- Directed by: Marcel Camus
- Written by: Michel Audiard Marcel Camus
- Based on: Mort en fraude by Jean Hougron
- Produced by: Jean-Paul Guibert
- Starring: Daniel Gélin Anne Méchard Lucien Callamand
- Cinematography: Edmond Séchan
- Edited by: Jacqueline Thiédot
- Music by: Henri Crolla
- Production company: Intermondia Films
- Distributed by: Rank
- Release date: 17 May 1957;
- Running time: 105 minutes
- Country: France
- Language: French

= Fugitive in Saigon =

1957 film

Fugitive in Saigon (French: Mort en fraude) is a 1957 French war drama film directed by Marcel Camus and starring Daniel Gélin, Anne Méchard and Lucien Callamand. It was shot on location in Cambodia. The film's sets were designed by the art director Paul-Louis Boutié. It was one of the first films to deal with France's defeat in the First Indochina War, along with Shock Patrol by Claude Bernard-Aubert.

==Synopsis==
In 1950 Saigon Paul Horcier, a young Frenchman is on the run for currency trafficking. A Eurasian woman he meets takes him to shelter in a village in No man's land between the French forces and the Viet Minh. He grows to have enormous empathy with the locals and their poor living conditions.
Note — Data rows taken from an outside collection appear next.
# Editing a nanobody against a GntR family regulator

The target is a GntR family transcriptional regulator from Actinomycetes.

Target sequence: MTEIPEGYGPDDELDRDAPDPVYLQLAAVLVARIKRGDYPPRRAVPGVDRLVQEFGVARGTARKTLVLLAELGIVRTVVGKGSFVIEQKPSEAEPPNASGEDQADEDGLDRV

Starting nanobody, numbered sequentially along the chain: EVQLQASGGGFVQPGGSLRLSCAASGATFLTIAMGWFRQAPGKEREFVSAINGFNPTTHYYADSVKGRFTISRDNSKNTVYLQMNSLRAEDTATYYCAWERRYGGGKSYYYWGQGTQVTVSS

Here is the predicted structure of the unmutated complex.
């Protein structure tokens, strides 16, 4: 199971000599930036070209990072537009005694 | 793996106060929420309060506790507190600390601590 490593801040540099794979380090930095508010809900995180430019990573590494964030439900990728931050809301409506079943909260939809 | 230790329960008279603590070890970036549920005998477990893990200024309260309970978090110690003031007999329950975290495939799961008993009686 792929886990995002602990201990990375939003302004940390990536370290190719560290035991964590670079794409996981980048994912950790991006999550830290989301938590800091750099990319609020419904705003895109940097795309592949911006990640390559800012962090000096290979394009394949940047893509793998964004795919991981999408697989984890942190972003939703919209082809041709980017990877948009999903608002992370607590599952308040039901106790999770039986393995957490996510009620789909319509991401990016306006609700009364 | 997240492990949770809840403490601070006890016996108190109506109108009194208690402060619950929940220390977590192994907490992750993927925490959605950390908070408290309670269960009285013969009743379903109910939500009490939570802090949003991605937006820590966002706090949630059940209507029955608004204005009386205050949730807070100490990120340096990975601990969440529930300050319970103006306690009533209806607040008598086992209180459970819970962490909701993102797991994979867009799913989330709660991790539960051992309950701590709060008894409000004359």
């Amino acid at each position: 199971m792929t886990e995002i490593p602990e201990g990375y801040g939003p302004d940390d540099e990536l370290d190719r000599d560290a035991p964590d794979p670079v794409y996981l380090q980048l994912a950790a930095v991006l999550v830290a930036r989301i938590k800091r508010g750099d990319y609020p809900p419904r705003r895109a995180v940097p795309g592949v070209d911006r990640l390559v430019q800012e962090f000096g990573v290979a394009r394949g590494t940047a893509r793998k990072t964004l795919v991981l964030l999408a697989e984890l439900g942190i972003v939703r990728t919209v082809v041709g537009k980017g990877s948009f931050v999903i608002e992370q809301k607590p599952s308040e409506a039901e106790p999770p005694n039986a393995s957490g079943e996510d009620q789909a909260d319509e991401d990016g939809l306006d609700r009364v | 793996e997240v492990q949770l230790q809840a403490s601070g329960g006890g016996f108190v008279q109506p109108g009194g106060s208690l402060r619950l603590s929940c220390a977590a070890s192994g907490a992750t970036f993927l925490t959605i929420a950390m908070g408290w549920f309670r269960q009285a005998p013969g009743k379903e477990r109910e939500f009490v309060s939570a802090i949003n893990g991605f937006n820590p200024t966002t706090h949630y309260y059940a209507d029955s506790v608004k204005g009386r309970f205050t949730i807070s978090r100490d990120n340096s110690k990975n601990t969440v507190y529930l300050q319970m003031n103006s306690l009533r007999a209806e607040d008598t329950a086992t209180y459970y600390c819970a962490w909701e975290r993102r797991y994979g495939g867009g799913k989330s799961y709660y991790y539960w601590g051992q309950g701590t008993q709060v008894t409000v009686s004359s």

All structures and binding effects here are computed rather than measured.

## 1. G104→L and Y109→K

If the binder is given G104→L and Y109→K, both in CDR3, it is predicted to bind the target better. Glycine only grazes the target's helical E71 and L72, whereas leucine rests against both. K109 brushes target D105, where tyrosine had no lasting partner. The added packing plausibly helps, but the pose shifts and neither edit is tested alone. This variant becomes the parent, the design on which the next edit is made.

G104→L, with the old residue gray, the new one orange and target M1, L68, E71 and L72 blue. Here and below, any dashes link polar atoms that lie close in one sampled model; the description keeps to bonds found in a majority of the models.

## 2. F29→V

He ultimately lays down his life on their behalf.

==Cast==
- Daniel Gélin as Paul Horcier
- Anne Méchard as 	Anh
- Lucien Callamand as 	Le chef de la police
- Jacques Chancel as 	The Vice President
- Dang Van Than as Grandfather
- Antoine Filidori as The Smuggler
- Be Thi Nam as The Mother
- Nguyen Phuong as The sister of the Village Headman
- Luong Van Vuong as The Man with Harmonica
- Tring Trac as 	The Village Headman
- Dang Van Nhan as 	Ty - brother of Anh

==Bibliography==
- Williams, Alan. Republic of Images: A History of French Filmmaking. Harvard University Press, 1992.